Spider-Man probably inspired more than a few comics fans to imagine walking on walls. Well, take note, superhero wannabes. Cornell University researchers say they've come up with a palm-size liquid-adhesion device that could enable just that sort of arachno-riffic move.
Similar research into adhesion technology has taken its cue from the gravity-defying gecko, but the Cornell team looked elsewhere--to a beetle native to Florida that can stick to a leaf's surface, through wet adhesion, with a force 100 times its own weight.
Observing the beetle's bonding method, which involves applying surface tension across many micron-size droplets, Cornell researchers Paul Steen and Michael Vogel posited that a similar principle could be applied to create load-bearing Post-it-like notes and shoes or gloves for people seeking Spidey-like traction.
The scientists detail their findings in this week's Proceedings of the National Academy of Sciences. Their research was funded by the Defense Advanced Research Projects Agency and the National Science Foundation.
To get a sense of how the device works, think of the way two wet glass slides stick together. Steen and Vogel's silicon wafer device works in much the same way (watch a video demonstration of it here). A flat metal plate with micron-size holes sits atop a plate holding a liquid reservoir. In between is another porous layer. An everyday 9-volt battery pumps tiny droplets of water through to the top layer and the surface tension of the exposed drops makes the device grip another surface.
But what happens when you want to come down from your wall perch?
The leaf beetle, in addition to its amazing strength, can switch off its bonding contact points, and the "Switchable Electronically Controlled Capillary Adhesion Device" out of Cornell can be turned on and off as well. To do that, the electric field is reversed, and the water gets pulled back through the tiny holes, breaking the micro-bonds that the droplets create between the device and the other surface.
"In our everyday experience, these forces are relatively weak," said Steen, a professor of chemical and biomolecular engineering. "But if you make a lot of them and can control them, like the beetle does, you can get strong adhesion forces."
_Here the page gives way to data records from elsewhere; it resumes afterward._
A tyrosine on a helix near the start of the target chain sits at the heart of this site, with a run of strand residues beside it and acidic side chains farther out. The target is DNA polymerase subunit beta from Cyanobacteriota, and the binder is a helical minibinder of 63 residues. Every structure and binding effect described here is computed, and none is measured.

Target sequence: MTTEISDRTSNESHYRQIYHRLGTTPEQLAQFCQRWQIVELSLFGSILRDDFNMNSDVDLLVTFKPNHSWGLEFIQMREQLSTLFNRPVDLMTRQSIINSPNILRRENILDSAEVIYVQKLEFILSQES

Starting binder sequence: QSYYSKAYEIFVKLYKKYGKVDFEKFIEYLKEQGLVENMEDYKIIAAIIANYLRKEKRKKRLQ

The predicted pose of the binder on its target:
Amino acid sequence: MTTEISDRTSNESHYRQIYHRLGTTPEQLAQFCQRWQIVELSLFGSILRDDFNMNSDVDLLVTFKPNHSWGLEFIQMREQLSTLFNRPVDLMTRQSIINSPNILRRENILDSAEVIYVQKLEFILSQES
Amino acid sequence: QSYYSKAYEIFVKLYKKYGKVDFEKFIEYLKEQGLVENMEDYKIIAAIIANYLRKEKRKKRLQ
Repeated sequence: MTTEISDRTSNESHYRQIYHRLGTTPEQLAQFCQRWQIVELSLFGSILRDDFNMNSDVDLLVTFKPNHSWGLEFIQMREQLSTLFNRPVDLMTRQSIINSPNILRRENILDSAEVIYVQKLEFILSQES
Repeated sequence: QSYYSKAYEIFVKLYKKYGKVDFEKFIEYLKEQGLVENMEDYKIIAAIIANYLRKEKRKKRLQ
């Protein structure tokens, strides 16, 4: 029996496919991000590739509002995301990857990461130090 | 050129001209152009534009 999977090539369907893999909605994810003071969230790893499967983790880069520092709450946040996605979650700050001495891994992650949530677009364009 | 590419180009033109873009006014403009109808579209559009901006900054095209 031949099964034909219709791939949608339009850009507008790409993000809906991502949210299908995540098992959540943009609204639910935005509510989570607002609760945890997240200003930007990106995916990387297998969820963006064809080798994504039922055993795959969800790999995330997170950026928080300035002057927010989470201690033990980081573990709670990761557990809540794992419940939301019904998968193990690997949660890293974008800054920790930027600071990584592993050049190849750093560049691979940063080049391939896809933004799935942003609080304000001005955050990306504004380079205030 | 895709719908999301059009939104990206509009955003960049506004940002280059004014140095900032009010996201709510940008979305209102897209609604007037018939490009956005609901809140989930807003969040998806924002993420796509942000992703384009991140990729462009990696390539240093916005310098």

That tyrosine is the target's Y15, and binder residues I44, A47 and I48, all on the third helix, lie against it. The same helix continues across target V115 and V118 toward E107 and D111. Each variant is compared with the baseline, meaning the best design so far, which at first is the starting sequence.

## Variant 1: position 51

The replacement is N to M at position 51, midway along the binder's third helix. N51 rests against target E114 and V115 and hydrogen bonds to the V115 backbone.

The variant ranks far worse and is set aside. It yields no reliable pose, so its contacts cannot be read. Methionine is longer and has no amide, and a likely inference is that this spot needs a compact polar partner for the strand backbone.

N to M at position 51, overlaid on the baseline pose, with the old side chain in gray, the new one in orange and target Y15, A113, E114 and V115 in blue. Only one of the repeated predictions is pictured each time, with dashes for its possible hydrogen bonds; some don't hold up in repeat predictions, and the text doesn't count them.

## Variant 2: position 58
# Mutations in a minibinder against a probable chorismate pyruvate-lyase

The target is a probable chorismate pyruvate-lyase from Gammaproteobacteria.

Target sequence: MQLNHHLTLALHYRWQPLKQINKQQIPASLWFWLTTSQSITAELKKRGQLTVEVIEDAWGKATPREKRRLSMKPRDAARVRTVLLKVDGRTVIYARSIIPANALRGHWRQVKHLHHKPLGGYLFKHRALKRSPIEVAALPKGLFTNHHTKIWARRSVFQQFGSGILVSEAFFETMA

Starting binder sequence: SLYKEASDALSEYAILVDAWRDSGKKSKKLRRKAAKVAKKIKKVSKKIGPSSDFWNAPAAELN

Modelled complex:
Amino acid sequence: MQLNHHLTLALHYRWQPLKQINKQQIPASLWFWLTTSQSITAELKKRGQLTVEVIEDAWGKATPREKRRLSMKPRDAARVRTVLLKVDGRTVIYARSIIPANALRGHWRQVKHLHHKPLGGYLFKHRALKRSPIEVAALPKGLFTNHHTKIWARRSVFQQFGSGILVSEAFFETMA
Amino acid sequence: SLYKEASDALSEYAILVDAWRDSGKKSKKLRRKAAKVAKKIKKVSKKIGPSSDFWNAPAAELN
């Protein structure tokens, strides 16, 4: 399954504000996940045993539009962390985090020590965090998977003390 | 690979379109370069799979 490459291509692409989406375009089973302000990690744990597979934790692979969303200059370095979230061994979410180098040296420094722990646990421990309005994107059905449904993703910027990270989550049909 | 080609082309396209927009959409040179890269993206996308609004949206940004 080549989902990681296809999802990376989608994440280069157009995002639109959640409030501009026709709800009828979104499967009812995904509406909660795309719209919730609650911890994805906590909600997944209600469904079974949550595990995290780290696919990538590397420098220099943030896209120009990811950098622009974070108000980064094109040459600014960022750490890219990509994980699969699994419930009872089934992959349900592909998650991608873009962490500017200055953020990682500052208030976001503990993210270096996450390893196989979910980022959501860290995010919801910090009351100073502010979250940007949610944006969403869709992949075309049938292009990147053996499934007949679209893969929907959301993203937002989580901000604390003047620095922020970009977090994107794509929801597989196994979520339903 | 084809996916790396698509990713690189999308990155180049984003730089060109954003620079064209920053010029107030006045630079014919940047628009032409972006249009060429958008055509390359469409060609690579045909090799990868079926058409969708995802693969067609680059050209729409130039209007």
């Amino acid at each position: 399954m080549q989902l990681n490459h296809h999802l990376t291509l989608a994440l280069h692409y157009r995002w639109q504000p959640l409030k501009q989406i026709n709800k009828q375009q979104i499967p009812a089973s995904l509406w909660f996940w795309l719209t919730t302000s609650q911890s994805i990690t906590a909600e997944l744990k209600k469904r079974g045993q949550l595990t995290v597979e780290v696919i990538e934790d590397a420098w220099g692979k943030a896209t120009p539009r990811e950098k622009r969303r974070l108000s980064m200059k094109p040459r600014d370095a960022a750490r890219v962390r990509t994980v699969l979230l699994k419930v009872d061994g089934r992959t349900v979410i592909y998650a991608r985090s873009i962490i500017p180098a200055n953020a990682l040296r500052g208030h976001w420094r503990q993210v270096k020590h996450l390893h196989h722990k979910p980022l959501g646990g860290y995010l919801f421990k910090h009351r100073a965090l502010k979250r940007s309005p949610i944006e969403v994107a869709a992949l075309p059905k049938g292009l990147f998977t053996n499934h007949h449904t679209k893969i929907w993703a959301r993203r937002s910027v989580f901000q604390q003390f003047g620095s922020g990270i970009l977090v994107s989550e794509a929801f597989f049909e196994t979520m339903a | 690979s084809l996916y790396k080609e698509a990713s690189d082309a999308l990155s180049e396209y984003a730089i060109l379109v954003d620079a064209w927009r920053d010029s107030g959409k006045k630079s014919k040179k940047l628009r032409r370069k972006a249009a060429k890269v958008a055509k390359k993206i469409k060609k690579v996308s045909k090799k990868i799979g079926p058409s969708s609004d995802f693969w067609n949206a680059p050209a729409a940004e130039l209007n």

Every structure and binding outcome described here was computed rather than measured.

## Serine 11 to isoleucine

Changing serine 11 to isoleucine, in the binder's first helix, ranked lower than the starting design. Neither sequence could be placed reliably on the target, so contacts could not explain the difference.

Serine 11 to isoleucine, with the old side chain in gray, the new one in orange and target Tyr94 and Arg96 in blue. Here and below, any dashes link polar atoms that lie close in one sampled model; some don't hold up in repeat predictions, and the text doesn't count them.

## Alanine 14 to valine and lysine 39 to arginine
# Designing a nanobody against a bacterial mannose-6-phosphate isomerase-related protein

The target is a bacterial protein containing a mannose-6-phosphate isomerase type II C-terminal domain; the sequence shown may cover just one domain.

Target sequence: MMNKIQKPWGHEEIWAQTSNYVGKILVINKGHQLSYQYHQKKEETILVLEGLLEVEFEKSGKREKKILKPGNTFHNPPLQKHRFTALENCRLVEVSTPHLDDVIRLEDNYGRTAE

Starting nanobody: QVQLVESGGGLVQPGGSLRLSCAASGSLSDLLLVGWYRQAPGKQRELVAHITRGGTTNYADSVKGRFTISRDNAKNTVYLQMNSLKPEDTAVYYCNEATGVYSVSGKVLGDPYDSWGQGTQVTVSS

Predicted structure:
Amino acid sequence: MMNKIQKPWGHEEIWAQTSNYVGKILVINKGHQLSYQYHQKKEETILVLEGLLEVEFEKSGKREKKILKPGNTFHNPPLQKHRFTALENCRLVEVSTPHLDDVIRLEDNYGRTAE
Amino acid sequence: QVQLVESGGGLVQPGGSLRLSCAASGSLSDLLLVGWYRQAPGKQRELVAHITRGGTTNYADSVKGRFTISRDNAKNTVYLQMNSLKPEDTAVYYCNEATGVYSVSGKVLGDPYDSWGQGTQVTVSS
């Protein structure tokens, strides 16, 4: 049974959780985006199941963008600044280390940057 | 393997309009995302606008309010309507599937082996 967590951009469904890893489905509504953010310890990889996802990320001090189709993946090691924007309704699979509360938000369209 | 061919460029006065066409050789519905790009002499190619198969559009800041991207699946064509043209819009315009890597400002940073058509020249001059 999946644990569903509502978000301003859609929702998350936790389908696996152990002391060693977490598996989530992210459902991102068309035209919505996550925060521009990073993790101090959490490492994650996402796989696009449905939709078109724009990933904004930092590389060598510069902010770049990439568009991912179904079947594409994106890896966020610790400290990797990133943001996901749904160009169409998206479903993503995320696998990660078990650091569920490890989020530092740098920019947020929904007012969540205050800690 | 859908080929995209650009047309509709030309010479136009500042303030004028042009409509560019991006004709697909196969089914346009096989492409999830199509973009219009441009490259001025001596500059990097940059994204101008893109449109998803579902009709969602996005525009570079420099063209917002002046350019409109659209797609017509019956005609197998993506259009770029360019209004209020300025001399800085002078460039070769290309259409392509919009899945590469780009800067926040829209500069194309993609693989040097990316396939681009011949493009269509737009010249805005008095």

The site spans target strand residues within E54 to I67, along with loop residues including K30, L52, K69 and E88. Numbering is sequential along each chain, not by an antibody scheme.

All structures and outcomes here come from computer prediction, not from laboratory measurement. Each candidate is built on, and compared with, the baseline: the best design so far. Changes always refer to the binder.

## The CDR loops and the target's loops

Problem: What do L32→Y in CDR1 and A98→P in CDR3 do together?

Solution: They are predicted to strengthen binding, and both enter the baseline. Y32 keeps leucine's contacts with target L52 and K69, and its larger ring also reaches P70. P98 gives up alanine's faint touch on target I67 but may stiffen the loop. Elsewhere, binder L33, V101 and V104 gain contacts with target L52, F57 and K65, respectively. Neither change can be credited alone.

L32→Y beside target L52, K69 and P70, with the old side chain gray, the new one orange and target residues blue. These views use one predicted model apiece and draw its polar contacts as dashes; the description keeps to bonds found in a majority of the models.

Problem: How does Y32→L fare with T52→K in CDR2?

The scientists created one prototype with about 1,000 300-micron-size holes that can hold about 30 grams--the weight of more than 70 paper clips. They found, however, that as they downsized the holes and put more of them onto the device, it could support additional weight. A one-square-inch contraption with millions of holes sized at 1 micron each, for example, could hold more than 15 pounds--clearly far from enough to sustain a human climber, but a big wall shimmy in the right direction.